Purpose of the course is to present the basic methodologies used in numerical analysis for solving mathematical problems arising in the applications (data and functions polynomial approximation, definite integrals, linear systems of equations, and roots of nonlinear equations) with a particular attention devoted to implementation issues.
Competence acquired:
Knowledge of classical numerical methods for solving the considerd mathematical problems.
Skills acquired (at the end of the course):
Ability to develop simple programs and to use the Matlab environment in order to solve the mathematical problems under study. Understanding of the obtained numerical results.
Prerequisites
Courses required: Mathematical Analysis I, Geometry I.
Teaching Methods
Lectures: Presentation of the theory described in the course program, with teacher-student direct interaction, to ensure a full understanding of the subject.
Training Sessions in the computer lab: practicing with numerical problem solving in Matlab envinronment.

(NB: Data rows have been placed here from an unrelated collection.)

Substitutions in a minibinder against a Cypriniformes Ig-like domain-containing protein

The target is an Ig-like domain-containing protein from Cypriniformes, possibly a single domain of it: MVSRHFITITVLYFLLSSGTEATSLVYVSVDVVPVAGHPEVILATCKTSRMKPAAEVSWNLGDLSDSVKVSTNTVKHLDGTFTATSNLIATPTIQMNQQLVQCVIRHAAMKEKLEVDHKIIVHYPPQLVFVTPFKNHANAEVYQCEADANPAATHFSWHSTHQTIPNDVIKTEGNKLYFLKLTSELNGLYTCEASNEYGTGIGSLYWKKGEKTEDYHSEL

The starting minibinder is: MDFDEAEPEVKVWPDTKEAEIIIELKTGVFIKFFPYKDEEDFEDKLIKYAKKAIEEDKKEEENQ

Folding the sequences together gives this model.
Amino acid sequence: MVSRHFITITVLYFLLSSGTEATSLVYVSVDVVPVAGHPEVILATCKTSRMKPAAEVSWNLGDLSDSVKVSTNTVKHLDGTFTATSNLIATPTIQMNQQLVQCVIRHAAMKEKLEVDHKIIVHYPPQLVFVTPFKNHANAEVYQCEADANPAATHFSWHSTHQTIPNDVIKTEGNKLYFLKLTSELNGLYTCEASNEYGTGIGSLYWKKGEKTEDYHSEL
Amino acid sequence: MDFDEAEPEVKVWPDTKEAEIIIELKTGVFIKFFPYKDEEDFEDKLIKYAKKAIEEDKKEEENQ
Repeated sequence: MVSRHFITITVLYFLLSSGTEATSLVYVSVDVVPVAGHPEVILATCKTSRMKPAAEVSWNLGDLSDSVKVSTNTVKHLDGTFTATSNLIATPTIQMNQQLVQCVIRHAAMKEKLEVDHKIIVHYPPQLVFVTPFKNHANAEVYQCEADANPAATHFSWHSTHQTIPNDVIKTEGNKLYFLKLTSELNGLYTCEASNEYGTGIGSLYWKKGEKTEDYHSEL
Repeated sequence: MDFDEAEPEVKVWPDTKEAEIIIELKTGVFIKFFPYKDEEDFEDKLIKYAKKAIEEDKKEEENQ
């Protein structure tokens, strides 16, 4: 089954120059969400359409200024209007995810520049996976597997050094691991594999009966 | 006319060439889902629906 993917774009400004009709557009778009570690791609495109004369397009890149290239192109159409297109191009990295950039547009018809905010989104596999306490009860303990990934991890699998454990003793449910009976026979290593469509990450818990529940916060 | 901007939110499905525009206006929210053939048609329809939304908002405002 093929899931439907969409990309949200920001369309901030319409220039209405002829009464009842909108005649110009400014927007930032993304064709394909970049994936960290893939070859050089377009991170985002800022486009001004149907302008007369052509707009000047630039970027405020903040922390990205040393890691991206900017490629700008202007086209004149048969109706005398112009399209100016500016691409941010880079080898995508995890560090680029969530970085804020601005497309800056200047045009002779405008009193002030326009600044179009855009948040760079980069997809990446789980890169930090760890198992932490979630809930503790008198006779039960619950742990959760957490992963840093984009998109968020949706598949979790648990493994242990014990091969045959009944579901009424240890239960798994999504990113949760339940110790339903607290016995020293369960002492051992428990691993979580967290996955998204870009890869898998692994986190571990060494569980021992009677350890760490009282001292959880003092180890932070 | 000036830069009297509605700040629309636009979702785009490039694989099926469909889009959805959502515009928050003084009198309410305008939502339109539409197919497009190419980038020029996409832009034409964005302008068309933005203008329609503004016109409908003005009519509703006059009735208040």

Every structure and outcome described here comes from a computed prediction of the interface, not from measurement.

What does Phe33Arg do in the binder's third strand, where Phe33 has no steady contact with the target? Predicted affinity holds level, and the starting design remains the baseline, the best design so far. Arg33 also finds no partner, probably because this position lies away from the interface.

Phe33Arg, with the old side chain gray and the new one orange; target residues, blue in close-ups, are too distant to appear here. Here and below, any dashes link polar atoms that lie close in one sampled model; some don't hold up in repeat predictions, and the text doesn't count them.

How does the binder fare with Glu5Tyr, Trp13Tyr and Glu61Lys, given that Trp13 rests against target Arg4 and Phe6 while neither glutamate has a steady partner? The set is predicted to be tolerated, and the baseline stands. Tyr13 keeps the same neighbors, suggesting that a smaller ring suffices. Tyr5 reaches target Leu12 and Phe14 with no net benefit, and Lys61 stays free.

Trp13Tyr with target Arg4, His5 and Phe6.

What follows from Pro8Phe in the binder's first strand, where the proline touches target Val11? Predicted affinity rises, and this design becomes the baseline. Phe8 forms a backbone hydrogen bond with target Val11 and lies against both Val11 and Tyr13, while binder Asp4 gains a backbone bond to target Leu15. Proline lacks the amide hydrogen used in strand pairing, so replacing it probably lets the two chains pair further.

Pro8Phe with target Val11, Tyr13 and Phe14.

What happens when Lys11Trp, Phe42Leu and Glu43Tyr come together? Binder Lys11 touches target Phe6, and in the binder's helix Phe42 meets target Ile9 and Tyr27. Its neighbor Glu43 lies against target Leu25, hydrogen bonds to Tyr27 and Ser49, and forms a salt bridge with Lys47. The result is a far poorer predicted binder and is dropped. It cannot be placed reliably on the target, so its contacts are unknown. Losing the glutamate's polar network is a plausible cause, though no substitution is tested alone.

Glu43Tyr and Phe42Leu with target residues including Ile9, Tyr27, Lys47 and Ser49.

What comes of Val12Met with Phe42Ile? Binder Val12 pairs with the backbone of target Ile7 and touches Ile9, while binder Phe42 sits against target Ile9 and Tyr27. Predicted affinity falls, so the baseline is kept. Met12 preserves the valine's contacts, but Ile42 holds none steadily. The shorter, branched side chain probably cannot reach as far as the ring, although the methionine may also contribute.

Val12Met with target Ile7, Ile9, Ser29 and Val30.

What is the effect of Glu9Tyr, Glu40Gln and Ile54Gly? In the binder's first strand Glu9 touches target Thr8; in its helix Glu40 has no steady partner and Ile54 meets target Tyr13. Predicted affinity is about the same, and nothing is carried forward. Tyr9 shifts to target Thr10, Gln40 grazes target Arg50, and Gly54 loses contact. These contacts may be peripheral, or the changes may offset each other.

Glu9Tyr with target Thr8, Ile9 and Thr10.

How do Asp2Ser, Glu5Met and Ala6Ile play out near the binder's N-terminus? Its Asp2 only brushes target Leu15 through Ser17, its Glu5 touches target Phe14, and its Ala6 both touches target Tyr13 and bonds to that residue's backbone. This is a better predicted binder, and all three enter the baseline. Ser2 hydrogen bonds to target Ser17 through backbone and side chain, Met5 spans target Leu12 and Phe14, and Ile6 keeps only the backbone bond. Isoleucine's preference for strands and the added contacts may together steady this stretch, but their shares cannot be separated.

The training sessions are conducted so to:
-- help the students develop skills to apply the theoretical knowledge;
-- encourage independent judgement in the students, particularly in the understanding of the results obtained from a computer.
Moodle learning platform: online teacher-student interaction, posting of lecture notes and additional notes, supplementary exercise sheets, examples of final examinations.

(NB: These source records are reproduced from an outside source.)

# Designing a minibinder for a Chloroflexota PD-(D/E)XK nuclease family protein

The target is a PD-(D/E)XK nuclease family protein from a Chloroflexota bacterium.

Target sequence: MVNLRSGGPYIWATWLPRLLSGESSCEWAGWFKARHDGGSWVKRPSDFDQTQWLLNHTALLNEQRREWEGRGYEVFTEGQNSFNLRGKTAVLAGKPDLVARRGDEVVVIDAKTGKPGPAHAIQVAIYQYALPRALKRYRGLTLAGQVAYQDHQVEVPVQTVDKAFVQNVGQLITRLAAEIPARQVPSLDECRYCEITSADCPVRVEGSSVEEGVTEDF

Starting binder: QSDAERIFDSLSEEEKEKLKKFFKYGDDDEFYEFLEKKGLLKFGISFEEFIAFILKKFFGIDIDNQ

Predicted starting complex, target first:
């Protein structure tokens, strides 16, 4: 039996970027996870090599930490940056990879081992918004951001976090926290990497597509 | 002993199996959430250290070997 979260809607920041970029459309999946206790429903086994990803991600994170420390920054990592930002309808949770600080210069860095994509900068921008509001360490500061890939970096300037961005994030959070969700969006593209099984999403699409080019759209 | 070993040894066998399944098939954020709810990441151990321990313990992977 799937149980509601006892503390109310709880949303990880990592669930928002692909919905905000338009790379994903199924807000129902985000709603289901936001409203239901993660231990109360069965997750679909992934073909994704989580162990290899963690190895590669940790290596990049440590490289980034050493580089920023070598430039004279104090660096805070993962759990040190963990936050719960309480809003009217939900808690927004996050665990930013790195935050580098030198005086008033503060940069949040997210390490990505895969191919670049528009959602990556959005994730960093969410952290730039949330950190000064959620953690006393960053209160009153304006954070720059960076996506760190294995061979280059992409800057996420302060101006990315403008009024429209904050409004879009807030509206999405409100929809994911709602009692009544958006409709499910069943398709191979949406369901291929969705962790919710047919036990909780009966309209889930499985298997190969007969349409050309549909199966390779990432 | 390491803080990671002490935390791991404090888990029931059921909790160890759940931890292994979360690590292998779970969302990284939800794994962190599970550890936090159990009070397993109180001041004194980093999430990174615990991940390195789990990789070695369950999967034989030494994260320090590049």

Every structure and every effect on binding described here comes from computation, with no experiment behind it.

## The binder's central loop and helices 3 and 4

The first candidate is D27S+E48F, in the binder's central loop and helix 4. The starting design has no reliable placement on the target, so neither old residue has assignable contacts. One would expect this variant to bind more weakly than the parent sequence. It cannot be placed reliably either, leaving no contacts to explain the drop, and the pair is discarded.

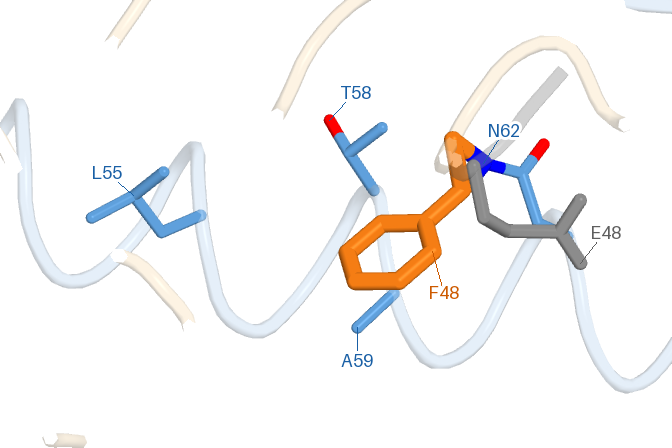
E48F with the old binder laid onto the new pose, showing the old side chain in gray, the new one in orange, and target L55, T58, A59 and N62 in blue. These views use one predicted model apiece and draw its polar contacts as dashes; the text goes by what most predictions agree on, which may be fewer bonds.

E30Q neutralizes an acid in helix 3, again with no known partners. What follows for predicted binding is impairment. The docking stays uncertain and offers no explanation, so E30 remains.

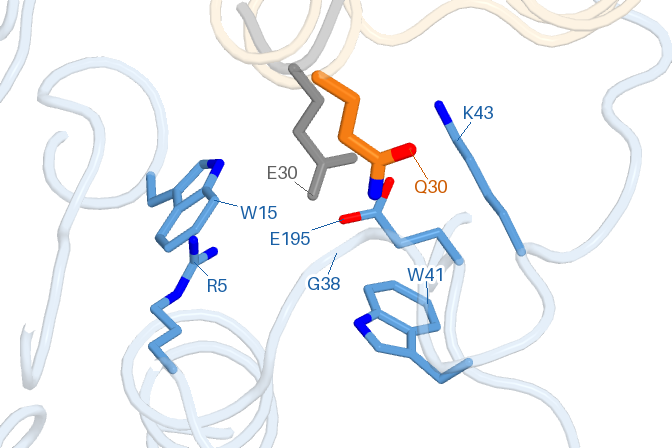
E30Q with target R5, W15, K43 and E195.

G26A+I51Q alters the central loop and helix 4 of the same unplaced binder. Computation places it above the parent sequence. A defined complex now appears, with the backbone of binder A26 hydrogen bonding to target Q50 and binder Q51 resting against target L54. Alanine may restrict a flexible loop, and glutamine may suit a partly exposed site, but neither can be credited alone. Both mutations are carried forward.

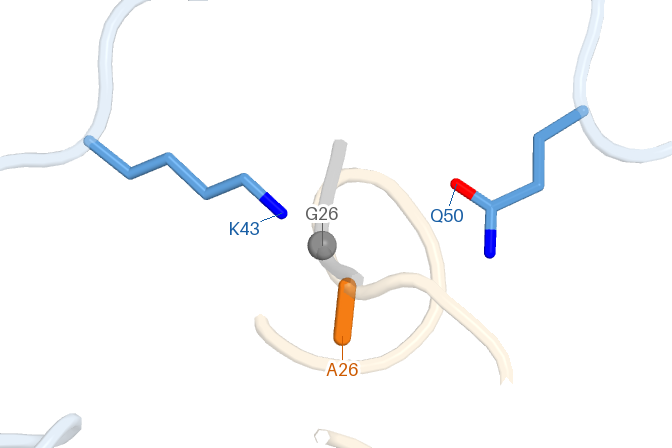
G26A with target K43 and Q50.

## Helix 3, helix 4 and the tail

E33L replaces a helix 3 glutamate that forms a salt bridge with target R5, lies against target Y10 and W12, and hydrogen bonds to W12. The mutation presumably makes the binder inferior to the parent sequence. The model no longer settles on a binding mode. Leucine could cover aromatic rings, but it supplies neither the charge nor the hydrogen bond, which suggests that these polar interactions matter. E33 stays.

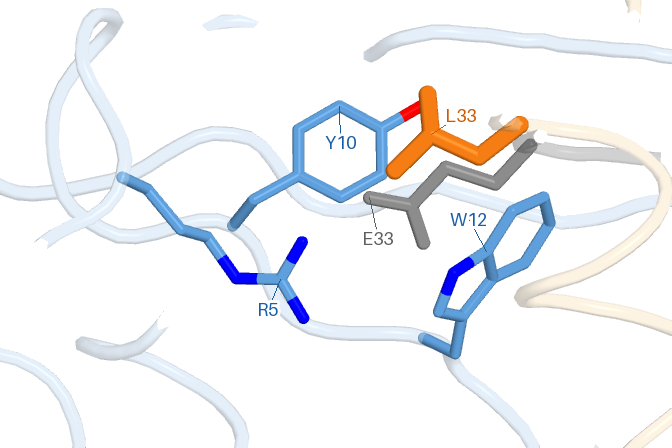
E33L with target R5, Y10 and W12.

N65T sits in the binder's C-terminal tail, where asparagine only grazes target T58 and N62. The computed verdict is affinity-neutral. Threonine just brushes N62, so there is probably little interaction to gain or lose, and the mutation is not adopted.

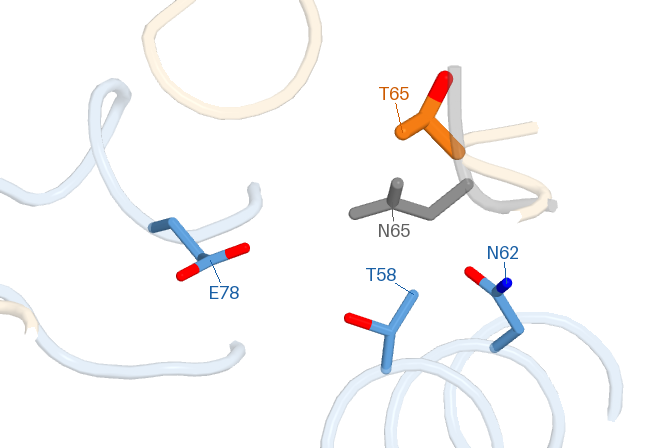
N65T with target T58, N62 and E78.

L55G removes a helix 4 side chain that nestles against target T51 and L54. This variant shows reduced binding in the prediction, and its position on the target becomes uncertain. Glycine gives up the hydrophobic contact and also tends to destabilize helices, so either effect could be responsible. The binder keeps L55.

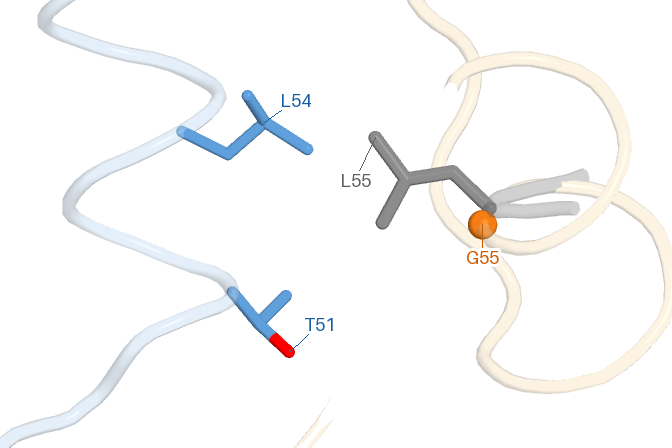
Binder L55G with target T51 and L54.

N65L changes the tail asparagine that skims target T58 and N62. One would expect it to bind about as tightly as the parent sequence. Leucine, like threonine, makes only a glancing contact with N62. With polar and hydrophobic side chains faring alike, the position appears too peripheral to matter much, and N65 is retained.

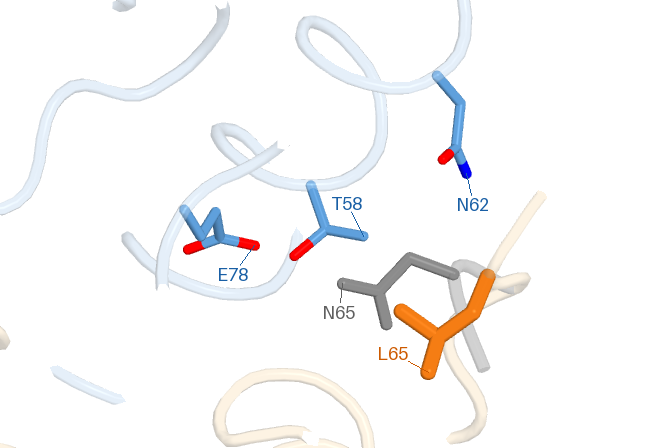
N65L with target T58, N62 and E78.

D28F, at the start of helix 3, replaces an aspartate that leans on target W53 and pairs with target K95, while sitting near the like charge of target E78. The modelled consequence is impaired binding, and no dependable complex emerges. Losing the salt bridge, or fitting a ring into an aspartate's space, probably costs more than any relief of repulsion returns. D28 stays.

Remark: suggested reading includes supplementary material that may be useful for further personal studies on the subject.
Further information
Frequency of lectures, practice and lab: Recommended
The practical Matlab test consists of two intermediate tests (or one final test): a selection of exercises is proposed (usually three for each intermediate test, four for the final one). Tests are designed to assess the ability of the students to apply their skills to problem solving. In the evaluation, special attention is paid to the correctness of the solution procedure, as well as to the ability of understanding the obtained numerical results.
Oral examination: a number of questions (usually three) are posed. The oral examination is designed to evaluate the degree of understanding of the theory presented in the course. In the assessment, special attention is paid to communication skills, critical thinking and appropriate use of mathematical language.
Course program
Numerical methods and algorithms: definitions. Errors in scientific computing: floating-point representation, machine precision and arithmetic operations; discretization error and effects of finite precision; perturbation analysis and stability.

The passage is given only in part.